Valery A. Stennikov is Professor, Director of the Melentiev Energy Systems Institute of Siberian Branch of the Russian Academy of Sciences, Corresponding Member of the Russian Academy of Sciences. He received his Candidate of Engineering Sciences degree in 1985 and the Doctor of Engineering Sciences degree in 2002. (according to the Russian system of doctoral level scientific degrees). His research interests include the methodology, mathematical models and methods for the development of heating systems in terms of reliability and controllability requirements; energy effective technologies and equipment; energy saving; methods and algorithms for calculation of heat tariffs; intelligent integrated energy system.

Sergey Senderov graduated from Irkutsk Technical University in 1986. He is a Doc-tor of Engineering, Head of Energy Security Department and Deputy Director of the Melentiev Energy Systems Institute of Siberian Branch of the Russian Academy of Sciences . His research interests are energy security, threats and indicators of energy security, reliability of energy systems and of fuel-energy supply.

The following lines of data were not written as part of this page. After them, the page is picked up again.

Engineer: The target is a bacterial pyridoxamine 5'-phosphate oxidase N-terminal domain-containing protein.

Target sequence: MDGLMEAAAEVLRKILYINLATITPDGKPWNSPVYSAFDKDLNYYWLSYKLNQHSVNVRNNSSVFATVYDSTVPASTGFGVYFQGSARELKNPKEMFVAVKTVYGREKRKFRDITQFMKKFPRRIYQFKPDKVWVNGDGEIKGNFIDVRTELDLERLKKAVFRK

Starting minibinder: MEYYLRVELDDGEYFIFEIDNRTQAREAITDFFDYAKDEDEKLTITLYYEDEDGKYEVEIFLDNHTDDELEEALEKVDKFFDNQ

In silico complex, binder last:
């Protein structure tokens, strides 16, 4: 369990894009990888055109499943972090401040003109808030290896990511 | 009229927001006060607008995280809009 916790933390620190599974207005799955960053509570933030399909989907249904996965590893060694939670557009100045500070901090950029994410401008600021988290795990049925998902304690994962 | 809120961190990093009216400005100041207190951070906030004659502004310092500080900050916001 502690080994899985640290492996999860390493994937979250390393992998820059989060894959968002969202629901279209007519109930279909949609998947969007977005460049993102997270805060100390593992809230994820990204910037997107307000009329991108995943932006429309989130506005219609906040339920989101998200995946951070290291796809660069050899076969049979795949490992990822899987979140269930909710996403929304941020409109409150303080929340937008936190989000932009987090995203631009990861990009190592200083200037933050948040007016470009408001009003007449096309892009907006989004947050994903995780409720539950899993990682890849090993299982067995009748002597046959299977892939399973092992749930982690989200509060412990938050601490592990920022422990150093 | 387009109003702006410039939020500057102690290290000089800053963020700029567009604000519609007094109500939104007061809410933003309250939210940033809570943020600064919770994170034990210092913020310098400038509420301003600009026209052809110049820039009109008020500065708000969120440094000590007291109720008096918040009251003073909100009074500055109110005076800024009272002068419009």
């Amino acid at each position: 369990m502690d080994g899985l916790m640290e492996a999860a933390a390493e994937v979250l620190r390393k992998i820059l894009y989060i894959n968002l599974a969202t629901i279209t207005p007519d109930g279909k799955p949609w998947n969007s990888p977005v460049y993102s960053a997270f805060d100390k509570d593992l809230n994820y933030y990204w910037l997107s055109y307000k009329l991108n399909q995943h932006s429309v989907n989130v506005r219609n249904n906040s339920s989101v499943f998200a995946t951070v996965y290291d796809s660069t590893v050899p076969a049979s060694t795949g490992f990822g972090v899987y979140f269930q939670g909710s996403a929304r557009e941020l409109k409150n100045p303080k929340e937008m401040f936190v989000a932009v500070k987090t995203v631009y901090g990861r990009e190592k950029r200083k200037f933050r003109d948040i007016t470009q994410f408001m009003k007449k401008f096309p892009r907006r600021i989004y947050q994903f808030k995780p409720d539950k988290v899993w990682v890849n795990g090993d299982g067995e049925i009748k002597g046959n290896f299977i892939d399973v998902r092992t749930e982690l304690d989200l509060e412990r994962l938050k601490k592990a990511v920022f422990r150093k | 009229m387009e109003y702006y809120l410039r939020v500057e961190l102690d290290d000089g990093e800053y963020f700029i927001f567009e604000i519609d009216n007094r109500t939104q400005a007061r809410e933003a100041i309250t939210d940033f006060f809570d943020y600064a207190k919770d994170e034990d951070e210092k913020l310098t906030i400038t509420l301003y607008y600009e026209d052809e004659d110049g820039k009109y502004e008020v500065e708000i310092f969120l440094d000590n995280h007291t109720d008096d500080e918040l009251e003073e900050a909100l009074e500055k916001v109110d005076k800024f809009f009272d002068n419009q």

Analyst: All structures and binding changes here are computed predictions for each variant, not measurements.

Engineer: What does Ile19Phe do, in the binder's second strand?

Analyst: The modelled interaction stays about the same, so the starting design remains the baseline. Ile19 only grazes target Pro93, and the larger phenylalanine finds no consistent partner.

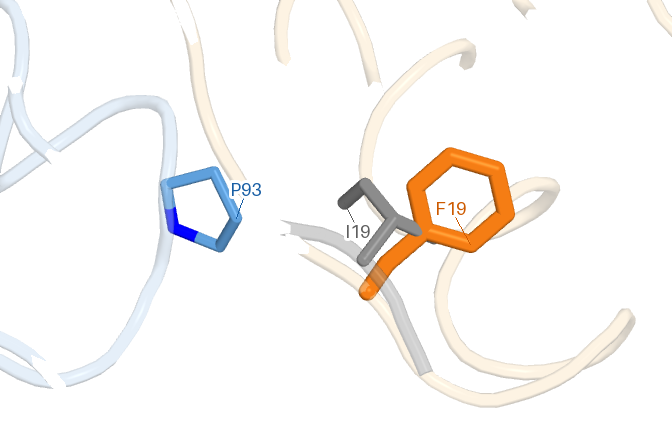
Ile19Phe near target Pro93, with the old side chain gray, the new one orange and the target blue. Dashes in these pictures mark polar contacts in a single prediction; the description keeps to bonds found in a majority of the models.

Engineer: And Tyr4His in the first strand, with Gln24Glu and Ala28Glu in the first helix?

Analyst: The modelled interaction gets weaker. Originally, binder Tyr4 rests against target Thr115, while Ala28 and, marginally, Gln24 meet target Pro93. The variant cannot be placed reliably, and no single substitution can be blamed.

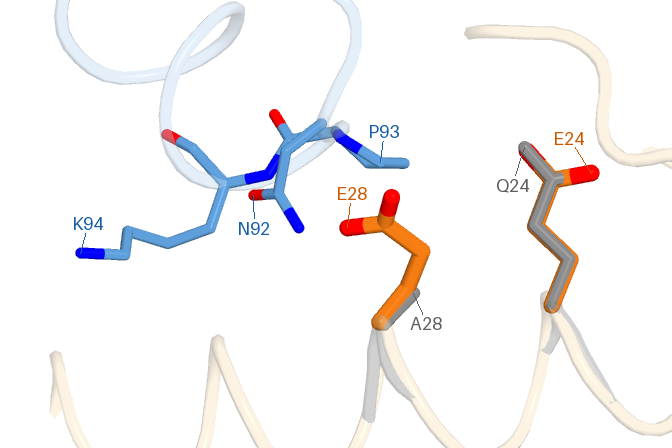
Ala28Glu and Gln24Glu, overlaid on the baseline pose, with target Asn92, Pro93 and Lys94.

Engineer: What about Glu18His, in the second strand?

Boris Saneev is the Head of the research area "Complex Energy Problems and Regional Energy Policy" at the Melentiev Energy Systems Institute of SB RAS. Doctor of Technical Sciences, Professor. His scientific interests are the problems of economic and energy development, energy cooperation between Russia and Northeast Asian countries.

Novitsky Nikolay Nikolaevich, Doctor of Technical Sciences, chief researcher at the Institute of Energy Systems of the Siberian Branch of the Russian Academy of Sciences (Irkutsk). Area of scientific interests - the theory and methods of analysis, management, optimization and identification of pipeline systems; mathematical and computer modeling. Author of more than 200 published scientific papers on this subject. Chairman of the All-Russian permanent scientific seminar with international participation "Mathematical models and methods for analysis and optimal synthesis of pipeline and hydraulic systems." In recent years, he has been actively engaged in theoretical and applied problems of the intellectualization of pipeline systems.